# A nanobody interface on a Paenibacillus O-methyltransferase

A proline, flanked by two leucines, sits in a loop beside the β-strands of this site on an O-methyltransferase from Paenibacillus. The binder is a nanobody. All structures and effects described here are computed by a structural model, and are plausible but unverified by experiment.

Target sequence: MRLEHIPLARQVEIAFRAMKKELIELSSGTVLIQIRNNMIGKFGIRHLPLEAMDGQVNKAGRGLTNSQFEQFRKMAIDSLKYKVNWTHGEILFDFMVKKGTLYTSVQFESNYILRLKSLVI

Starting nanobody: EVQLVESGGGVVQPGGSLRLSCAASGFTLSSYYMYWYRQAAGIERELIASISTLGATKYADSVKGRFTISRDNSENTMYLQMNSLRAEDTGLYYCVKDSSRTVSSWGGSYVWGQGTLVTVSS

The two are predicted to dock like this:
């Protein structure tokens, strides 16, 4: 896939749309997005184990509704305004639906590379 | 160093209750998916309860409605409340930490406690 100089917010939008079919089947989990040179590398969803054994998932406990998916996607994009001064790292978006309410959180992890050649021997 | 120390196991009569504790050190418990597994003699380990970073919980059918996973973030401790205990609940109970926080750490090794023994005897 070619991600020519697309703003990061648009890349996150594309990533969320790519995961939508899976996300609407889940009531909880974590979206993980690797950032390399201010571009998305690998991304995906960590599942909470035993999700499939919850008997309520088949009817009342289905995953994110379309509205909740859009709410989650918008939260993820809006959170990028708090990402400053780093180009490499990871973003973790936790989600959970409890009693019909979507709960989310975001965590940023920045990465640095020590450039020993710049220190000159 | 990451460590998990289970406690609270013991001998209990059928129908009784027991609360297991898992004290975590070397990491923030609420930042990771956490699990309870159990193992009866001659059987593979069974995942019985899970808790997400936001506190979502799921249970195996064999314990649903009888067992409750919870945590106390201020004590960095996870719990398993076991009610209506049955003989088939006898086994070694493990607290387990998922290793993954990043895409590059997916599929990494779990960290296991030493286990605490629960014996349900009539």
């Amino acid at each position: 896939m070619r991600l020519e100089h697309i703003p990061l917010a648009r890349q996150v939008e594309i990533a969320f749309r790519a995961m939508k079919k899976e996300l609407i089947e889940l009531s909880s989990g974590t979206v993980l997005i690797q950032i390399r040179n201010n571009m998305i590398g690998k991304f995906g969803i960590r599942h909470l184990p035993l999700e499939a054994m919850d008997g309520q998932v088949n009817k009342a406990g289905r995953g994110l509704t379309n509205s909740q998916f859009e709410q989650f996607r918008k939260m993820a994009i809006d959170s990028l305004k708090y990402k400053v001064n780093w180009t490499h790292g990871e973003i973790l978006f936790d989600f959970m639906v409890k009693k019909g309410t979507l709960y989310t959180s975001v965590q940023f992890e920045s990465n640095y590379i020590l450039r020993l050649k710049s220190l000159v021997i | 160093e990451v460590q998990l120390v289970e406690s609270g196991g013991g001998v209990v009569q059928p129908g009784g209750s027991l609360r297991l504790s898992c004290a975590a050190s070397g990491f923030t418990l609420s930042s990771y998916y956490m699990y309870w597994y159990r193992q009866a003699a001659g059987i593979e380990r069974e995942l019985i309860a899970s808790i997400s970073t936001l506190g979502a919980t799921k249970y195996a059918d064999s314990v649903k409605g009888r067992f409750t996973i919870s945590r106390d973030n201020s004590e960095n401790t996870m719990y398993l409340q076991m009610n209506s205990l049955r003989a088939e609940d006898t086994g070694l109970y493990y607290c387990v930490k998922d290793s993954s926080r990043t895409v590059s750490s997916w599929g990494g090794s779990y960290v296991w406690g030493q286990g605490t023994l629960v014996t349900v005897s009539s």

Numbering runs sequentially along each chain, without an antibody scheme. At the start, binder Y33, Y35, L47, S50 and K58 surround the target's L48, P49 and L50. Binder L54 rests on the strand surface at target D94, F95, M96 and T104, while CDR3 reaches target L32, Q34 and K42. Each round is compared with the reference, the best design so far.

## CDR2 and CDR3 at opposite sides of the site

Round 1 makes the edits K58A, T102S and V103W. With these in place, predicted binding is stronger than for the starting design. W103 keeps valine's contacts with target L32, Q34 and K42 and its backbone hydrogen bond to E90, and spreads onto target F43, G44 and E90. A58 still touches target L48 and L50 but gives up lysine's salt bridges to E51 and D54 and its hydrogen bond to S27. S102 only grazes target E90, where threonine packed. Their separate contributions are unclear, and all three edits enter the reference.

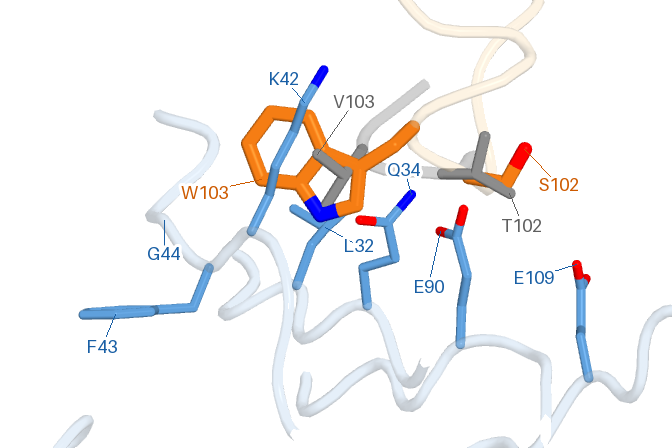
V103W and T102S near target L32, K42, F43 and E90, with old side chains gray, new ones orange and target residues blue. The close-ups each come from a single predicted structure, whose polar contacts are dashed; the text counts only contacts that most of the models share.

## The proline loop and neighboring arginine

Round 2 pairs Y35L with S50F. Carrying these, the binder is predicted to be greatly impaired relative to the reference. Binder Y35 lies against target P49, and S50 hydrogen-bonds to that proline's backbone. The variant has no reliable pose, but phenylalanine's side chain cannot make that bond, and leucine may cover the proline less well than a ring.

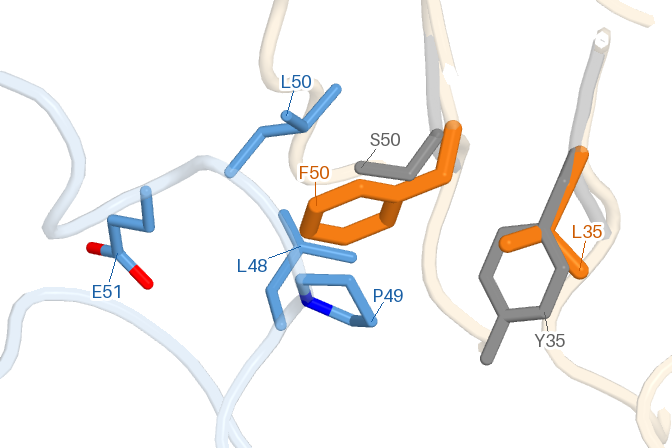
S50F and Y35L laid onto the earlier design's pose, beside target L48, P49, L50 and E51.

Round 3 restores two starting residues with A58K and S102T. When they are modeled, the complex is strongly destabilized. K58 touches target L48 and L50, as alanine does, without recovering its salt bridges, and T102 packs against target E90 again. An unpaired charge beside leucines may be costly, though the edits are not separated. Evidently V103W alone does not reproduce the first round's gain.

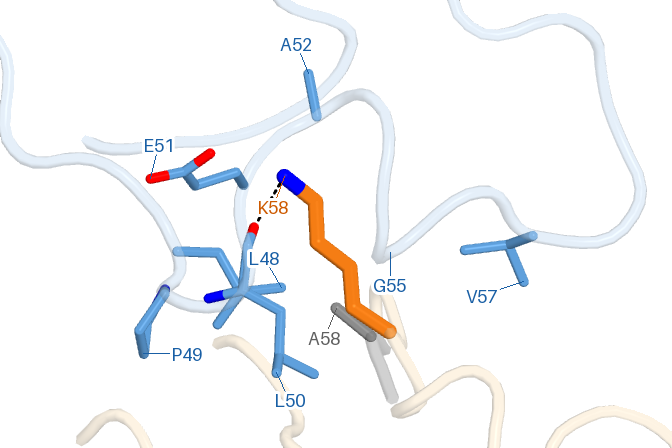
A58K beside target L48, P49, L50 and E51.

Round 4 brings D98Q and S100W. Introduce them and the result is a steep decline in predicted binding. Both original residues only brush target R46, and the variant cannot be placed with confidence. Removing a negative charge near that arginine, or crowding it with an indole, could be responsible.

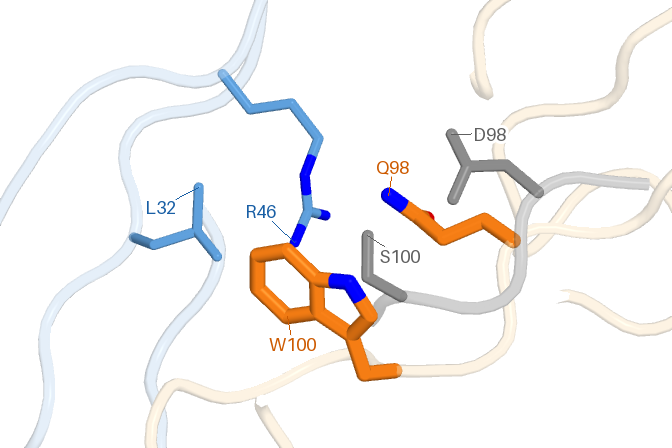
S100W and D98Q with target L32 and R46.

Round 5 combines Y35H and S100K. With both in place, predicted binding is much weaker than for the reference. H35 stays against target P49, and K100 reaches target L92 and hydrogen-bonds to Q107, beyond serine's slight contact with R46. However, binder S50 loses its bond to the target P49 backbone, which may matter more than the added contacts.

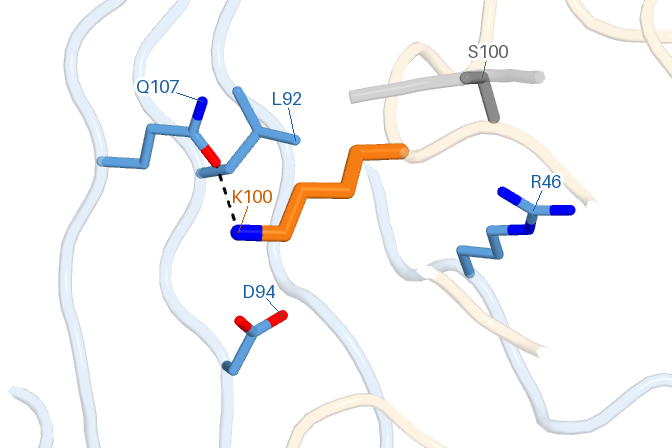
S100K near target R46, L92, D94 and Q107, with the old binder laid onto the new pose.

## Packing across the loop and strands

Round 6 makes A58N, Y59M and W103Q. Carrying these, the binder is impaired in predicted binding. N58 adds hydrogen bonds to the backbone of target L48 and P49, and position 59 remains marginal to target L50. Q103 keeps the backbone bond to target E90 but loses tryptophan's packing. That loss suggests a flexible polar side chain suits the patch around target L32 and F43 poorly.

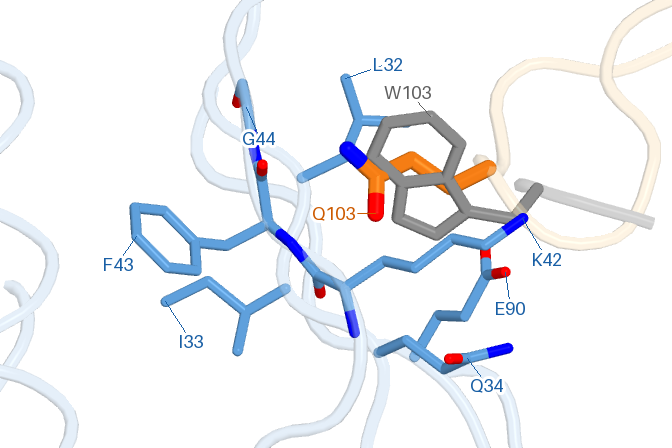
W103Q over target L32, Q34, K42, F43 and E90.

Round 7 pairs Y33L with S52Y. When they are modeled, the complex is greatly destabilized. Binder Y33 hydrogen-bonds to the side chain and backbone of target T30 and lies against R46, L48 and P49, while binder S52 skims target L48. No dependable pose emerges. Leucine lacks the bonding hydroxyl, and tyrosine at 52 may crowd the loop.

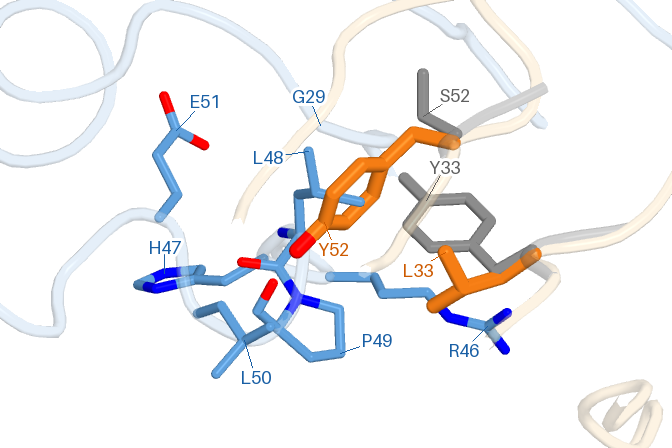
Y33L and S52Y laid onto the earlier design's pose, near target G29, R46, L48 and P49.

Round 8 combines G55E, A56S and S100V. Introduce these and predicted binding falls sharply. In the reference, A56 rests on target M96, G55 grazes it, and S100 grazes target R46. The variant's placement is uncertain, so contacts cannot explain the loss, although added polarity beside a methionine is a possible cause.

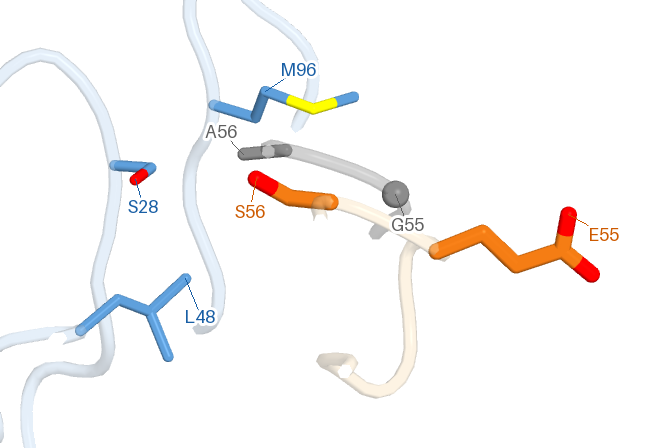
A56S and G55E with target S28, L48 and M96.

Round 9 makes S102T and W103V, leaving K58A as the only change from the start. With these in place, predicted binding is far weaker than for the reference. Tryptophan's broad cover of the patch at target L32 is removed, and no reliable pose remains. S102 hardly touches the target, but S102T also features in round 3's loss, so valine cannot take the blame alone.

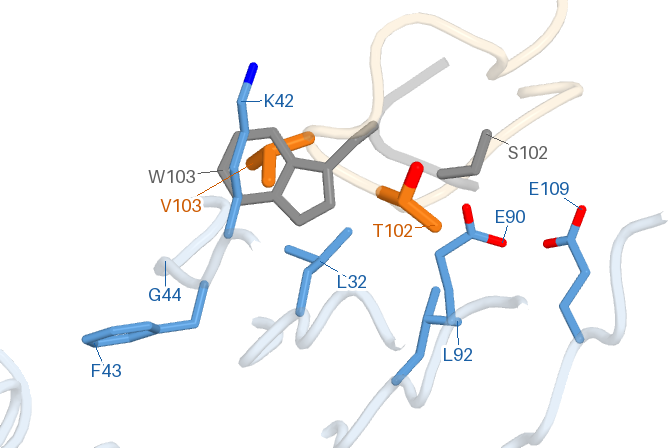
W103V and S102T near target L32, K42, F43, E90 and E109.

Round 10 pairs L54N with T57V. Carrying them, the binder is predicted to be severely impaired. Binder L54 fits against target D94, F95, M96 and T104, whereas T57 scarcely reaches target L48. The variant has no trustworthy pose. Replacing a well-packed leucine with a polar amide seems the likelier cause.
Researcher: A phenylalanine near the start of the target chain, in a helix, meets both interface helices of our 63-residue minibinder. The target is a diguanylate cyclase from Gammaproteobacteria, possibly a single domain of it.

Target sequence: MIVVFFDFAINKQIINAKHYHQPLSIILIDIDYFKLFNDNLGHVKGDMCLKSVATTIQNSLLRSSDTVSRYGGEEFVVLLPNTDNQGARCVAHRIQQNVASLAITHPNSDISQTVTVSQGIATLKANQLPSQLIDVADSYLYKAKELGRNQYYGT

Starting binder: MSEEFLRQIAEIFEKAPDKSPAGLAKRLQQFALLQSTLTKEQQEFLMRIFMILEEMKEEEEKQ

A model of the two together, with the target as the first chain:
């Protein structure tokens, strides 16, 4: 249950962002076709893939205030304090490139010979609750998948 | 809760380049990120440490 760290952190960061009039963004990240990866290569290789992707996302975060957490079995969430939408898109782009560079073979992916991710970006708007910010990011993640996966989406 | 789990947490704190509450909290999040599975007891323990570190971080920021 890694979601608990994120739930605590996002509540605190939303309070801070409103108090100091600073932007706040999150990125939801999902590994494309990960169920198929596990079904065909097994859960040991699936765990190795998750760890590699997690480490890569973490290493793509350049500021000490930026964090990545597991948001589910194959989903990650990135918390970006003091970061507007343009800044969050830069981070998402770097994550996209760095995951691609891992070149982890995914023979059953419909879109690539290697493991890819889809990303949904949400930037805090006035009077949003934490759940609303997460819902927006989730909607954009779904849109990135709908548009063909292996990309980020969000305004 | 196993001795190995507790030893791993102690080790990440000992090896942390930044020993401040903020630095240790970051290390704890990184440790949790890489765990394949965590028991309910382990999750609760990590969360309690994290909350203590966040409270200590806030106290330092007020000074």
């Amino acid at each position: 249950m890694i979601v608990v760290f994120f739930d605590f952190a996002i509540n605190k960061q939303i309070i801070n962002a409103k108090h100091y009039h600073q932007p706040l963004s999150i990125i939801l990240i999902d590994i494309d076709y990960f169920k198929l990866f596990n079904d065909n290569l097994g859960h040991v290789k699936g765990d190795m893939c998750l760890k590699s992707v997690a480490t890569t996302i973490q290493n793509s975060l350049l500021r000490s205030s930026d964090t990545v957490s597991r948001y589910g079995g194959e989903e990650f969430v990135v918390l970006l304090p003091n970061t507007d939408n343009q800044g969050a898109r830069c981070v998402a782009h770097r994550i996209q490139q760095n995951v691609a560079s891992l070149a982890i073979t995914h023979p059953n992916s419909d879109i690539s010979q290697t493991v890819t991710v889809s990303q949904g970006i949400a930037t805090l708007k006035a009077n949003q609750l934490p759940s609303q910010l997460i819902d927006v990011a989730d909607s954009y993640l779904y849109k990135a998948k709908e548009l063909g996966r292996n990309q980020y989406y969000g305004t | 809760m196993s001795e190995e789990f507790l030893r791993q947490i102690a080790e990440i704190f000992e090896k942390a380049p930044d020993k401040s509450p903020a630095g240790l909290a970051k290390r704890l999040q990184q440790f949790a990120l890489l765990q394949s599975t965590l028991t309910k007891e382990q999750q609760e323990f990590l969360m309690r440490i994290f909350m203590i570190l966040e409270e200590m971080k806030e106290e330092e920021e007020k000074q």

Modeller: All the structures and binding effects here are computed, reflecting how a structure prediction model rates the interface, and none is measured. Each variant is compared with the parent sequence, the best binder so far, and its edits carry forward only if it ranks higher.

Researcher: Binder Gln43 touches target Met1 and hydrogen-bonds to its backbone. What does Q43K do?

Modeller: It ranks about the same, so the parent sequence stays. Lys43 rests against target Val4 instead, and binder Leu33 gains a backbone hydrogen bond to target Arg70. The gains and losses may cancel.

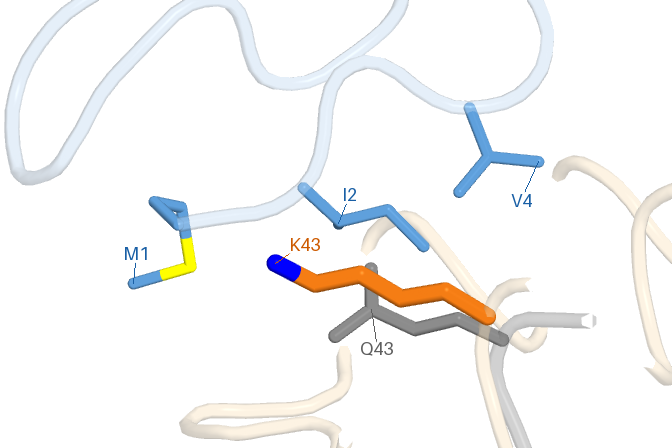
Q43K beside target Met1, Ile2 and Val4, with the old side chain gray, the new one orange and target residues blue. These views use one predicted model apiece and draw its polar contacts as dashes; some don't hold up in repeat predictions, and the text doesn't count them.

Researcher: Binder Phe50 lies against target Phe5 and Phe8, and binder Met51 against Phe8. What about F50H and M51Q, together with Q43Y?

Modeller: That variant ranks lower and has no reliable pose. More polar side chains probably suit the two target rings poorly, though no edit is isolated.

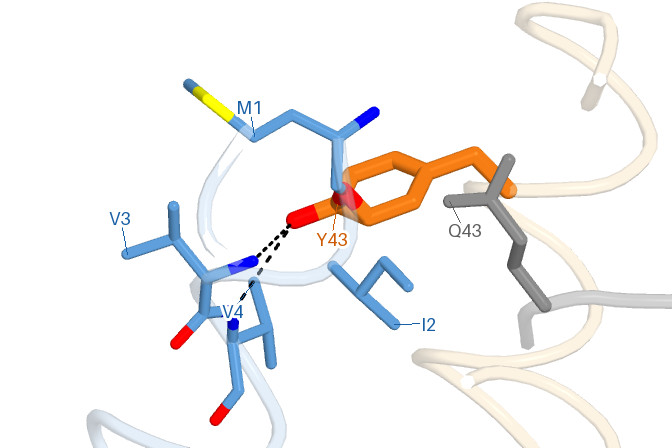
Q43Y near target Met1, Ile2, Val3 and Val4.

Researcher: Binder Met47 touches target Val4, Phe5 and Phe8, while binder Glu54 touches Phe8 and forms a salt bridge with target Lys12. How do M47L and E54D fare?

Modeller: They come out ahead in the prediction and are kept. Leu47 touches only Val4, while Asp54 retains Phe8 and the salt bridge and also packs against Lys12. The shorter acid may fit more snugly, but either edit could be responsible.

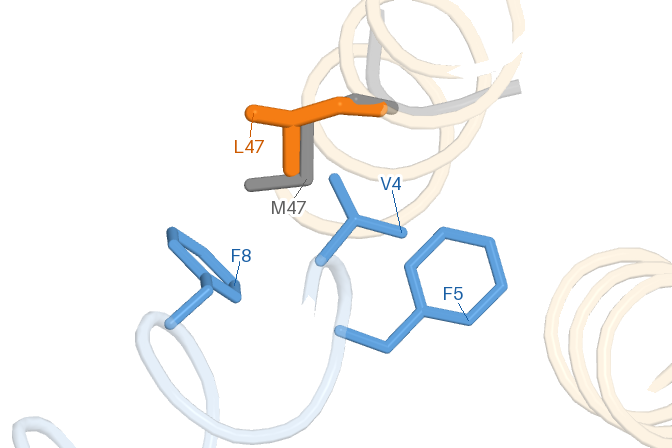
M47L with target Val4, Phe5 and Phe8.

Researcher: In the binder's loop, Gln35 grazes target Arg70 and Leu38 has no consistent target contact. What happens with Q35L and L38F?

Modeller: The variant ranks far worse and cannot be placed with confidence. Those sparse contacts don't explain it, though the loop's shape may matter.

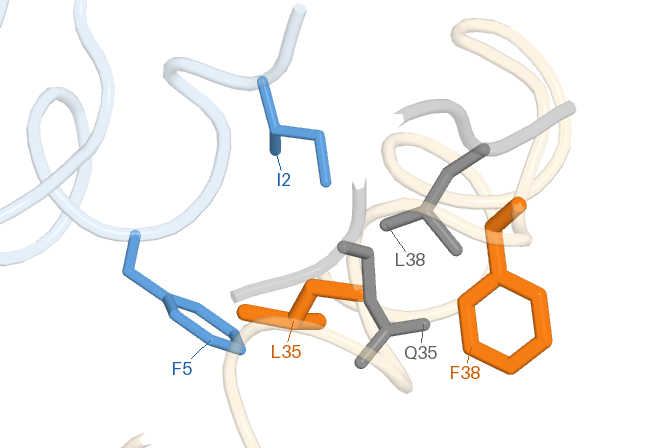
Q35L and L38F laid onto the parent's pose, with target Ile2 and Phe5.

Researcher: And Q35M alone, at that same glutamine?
:::::
Extract every line containing the string "laid" from the data above.

S50F and Y35L laid onto the earlier design's pose, beside target L48, P49, L50 and E51.
S100K near target R46, L92, D94 and Q107, with the old binder laid onto the new pose.
Y33L and S52Y laid onto the earlier design's pose, near target G29, R46, L48 and P49.
Q35L and L38F laid onto the parent's pose, with target Ile2 and Phe5.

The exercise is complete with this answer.